Foi num 11 de outubro, só que de 1990, que eu vi Eric Clapton ao vivo e a cores pela primeira (e até agora única) vez. O local não podia ser pior – se o ginásio do Mineirinho ainda tem sérios problemas de acústica até hoje, imagina como era há 21 anos. Mas pelo menos dava pra ouvir e ver bem de onde eu estava, então não me arrisquei a sair do lugar nem dez centímetros, com medo de perder o que devia ser um dos poucos metros quadrados daquela quadra em que era possível entender o que o moço estava cantando.

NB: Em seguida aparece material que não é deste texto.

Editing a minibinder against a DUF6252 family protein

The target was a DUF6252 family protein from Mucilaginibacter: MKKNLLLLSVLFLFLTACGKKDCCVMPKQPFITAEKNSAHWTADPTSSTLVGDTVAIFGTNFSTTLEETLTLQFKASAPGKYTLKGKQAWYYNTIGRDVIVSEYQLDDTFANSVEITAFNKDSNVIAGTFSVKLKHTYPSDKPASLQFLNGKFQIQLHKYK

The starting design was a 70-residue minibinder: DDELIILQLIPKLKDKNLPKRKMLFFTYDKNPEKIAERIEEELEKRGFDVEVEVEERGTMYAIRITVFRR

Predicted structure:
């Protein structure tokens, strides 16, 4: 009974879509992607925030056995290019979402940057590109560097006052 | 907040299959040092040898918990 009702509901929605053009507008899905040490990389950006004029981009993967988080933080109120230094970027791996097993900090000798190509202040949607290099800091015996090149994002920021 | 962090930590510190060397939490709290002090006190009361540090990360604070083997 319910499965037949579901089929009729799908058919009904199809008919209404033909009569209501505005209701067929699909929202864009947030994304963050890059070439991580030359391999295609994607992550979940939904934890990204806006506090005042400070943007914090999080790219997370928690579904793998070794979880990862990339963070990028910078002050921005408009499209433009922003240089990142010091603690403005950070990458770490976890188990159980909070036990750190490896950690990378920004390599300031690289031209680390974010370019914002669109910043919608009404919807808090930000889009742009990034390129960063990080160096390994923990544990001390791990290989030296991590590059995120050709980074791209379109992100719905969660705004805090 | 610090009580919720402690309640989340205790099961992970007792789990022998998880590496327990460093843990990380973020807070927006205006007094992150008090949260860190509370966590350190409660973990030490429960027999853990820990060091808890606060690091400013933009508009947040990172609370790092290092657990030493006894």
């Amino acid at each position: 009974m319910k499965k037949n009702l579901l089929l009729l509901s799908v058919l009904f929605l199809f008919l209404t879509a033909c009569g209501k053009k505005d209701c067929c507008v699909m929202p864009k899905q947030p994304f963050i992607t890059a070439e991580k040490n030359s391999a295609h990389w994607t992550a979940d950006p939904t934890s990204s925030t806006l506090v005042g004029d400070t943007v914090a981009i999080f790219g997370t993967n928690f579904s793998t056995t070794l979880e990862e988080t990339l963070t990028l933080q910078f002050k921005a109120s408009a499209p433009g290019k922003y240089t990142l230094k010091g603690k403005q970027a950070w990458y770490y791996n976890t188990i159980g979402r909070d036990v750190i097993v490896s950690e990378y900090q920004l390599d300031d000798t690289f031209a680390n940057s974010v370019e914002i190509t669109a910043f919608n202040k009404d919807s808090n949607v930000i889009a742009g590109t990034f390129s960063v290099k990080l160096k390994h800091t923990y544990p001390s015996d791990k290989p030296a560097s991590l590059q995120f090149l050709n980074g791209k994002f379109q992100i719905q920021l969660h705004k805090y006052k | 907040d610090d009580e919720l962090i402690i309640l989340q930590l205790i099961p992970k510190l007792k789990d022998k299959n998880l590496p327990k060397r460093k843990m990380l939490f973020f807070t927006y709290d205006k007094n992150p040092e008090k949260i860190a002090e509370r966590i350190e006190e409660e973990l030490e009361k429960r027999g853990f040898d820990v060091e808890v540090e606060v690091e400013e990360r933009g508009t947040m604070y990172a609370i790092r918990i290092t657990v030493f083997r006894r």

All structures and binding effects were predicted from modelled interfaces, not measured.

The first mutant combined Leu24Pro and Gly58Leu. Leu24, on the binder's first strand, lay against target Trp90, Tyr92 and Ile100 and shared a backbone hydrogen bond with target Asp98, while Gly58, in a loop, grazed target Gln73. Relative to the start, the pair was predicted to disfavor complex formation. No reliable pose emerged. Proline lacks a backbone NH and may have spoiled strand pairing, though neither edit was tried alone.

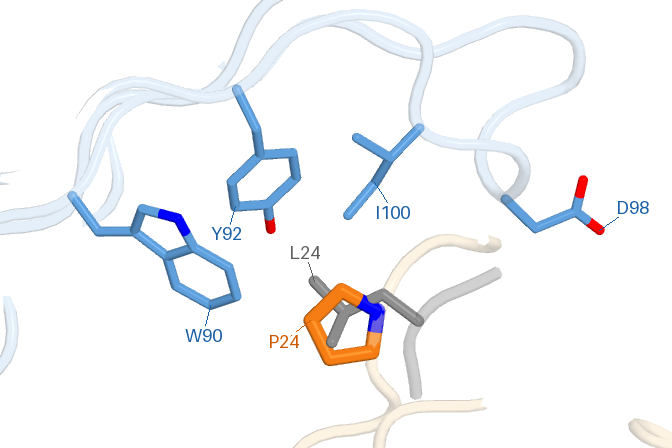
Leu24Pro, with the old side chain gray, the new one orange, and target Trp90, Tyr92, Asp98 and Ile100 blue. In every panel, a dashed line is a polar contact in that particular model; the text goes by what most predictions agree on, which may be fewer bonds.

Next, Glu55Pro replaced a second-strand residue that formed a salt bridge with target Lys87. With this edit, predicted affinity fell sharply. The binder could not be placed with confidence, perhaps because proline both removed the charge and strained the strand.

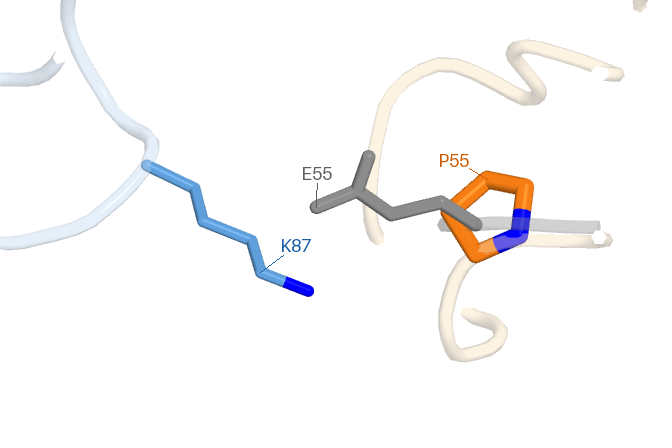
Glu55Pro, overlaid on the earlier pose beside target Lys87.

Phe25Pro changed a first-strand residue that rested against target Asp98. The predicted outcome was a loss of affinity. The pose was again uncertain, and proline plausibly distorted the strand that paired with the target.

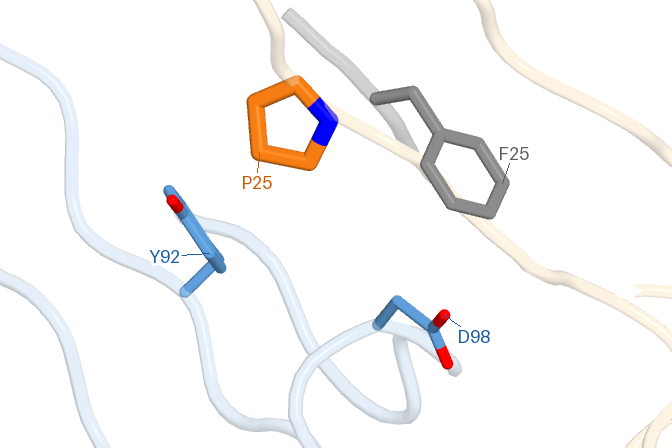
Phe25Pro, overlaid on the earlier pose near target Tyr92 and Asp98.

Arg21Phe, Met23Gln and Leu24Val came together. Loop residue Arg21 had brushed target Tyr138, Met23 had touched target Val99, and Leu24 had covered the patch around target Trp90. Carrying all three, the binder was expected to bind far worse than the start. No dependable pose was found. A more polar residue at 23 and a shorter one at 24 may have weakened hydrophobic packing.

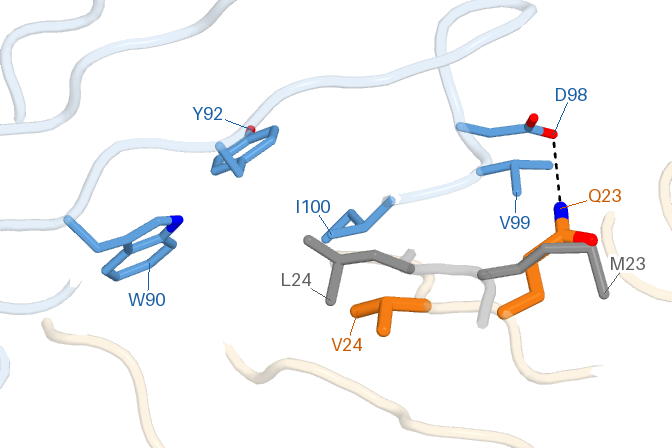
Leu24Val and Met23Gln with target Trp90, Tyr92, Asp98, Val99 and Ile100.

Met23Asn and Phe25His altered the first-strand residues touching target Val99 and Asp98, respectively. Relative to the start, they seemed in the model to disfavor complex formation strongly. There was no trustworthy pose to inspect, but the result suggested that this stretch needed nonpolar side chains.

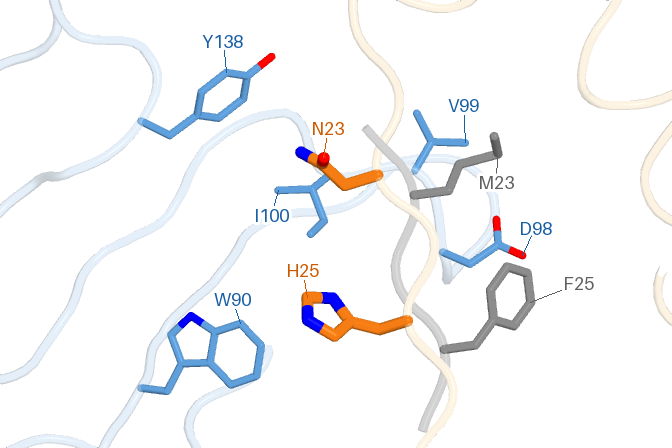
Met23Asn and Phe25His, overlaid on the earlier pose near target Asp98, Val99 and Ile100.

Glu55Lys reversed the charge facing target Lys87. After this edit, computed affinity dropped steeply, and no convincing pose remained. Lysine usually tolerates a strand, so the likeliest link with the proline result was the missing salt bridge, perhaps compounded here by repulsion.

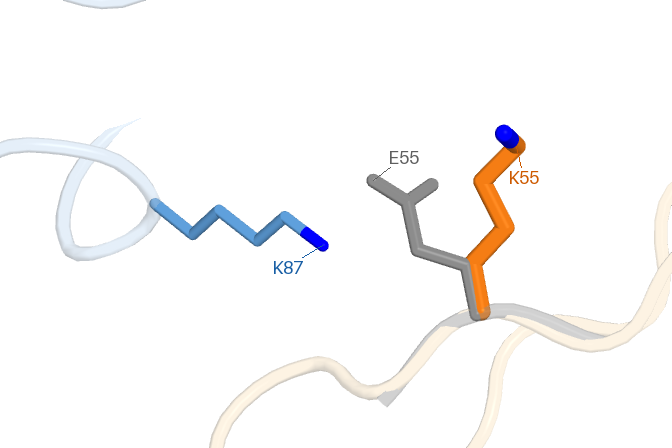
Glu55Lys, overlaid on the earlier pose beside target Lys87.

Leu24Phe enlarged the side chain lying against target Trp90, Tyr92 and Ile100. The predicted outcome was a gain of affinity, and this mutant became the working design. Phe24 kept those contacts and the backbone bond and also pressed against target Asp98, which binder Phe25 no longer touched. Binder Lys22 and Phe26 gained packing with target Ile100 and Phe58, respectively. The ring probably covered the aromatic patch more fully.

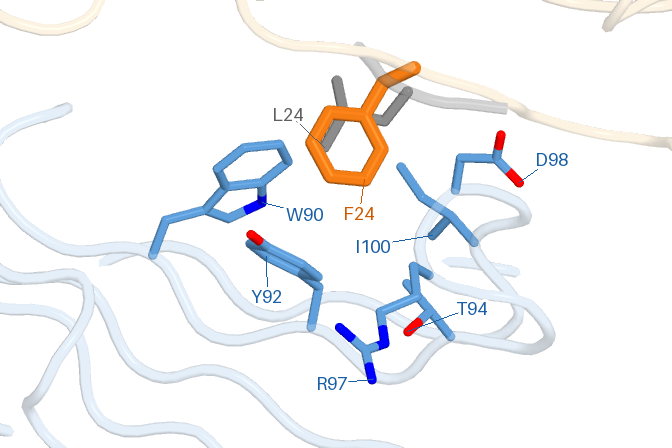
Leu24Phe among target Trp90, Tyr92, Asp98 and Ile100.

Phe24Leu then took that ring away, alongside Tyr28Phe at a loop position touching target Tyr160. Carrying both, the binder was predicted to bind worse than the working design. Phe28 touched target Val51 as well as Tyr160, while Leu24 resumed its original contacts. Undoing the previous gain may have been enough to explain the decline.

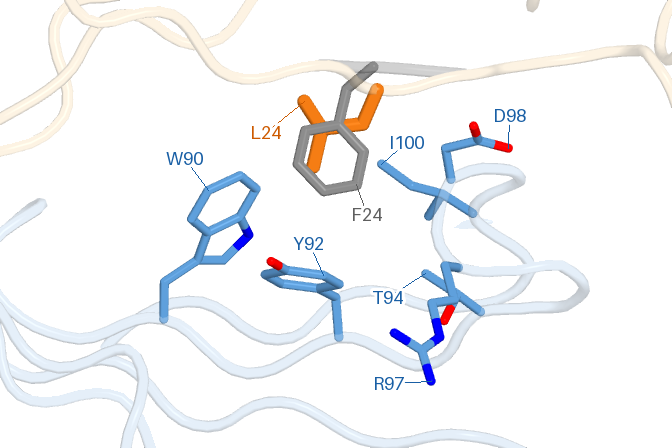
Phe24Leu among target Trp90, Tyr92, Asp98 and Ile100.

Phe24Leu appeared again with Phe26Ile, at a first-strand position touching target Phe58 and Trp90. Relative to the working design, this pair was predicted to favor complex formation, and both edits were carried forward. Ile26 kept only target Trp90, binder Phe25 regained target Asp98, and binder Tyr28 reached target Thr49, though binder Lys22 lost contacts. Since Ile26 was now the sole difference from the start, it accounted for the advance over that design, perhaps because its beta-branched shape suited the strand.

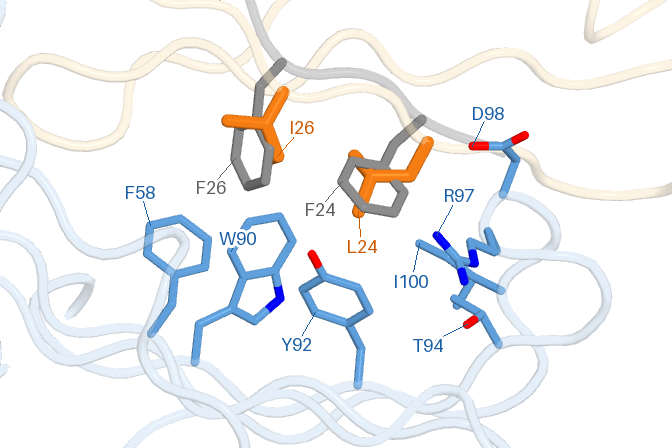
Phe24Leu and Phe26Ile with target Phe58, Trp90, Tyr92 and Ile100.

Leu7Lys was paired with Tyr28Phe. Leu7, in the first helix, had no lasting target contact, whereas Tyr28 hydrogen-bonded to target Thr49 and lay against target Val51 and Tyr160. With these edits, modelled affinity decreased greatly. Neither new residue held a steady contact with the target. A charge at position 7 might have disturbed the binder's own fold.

Clapton havia lançado o album Journeyman no ano anterior e estava a pouco mais de um ano de gravar seu Acústico, então o show teve um pouco de tudo – o que foi perfeito pra mim, que sempre gostei muitíssimo mais dele como bluesman do que como o roqueiro de Cocaine. Para você ter uma ideia, só consegui gostar mesmo de Layla depois que ele fez a versão mais lenta e cadenciada e amei ainda mais a versão que ele e o Wynton Marsallis fizeram para a música, no melhor estilo de Nova Orleans, simplesmente genial.

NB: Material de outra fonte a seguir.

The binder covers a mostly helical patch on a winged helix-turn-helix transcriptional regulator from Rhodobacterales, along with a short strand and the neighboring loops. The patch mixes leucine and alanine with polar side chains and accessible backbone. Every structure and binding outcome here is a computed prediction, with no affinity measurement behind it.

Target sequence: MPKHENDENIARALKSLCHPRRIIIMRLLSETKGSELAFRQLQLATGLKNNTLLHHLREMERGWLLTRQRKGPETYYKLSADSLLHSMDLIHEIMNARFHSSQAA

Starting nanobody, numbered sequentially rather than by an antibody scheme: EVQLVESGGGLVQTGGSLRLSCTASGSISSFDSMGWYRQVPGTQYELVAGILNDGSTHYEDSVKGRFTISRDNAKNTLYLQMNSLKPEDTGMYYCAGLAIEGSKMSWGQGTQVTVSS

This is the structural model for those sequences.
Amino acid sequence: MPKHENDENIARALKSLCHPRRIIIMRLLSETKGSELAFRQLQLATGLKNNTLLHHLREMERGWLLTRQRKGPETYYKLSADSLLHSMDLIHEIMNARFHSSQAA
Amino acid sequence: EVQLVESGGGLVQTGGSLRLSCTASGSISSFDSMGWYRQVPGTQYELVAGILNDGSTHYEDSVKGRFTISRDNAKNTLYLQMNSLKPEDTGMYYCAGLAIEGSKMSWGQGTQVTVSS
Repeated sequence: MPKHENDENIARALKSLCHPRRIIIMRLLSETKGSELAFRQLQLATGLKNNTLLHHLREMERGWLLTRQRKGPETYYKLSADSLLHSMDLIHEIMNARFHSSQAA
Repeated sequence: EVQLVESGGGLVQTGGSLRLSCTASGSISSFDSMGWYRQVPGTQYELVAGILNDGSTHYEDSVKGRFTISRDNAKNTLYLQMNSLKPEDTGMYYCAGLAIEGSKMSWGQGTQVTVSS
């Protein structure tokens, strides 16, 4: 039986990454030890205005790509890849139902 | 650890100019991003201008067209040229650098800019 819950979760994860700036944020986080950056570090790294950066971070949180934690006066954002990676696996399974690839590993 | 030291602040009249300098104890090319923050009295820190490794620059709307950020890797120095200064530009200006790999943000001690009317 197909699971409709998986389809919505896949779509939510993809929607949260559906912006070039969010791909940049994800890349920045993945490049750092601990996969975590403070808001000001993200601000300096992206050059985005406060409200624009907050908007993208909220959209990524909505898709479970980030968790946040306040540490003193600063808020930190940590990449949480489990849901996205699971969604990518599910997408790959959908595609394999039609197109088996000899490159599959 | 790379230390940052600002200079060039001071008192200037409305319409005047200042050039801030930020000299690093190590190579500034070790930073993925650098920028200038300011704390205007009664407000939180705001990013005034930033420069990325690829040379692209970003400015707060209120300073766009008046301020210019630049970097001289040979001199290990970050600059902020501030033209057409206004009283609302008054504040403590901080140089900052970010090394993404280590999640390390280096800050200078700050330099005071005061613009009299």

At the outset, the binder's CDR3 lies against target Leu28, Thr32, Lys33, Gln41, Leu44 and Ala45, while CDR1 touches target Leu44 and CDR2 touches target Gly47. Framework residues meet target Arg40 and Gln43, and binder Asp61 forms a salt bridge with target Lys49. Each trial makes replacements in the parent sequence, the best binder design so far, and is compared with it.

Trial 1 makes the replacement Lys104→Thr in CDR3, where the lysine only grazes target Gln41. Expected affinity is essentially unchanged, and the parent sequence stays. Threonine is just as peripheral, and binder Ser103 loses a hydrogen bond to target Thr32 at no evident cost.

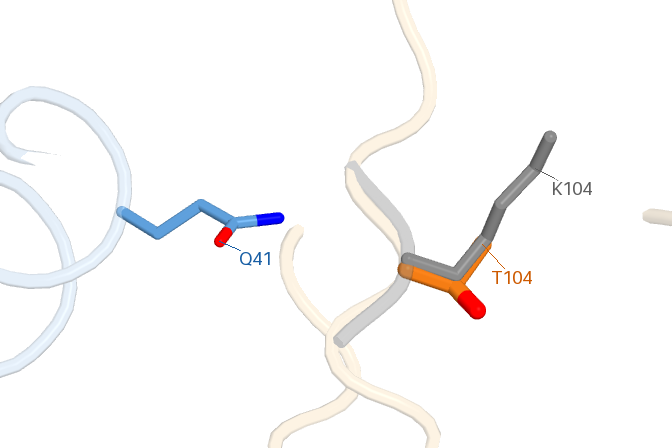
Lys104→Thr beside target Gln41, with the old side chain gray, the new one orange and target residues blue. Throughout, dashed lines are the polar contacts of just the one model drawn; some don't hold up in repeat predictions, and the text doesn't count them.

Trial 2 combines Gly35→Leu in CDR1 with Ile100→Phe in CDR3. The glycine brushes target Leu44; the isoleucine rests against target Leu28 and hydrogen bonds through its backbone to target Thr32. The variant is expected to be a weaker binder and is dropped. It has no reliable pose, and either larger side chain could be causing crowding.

Andei checando comentários sobre os shows da semana passada pela imprensa escrita, falada e mal falada – todos elogiosos, mas alguns criticaram sua frieza e pouca empatia com o público. Sei não, acho que o pessoal viciou no estilo Rock in Rio de ser e agora ficam esperando cantor enrolado na bandeira do Brasil, uma introdução de Garota de Ipanema ou uma meia dúzia de palavras em português para delírio da plateia. Vamulá, né gente, essas coisas combinam tanto com Eric Clapton quanto Justin Bieber combina com ópera. Se o moço já não era muito afeito a caras e bocas no passado, agora então, um senhorinho de seus 66 anos (tá, sempre existem exceções, né Mick Jagger?) é que eu não vejo a menor chance disso acontecer. Ele vai lá, dá boa noite, toca e canta como poucos. Contentem-se com isso, senhoras e senhores, que já está de ótimo tamanho.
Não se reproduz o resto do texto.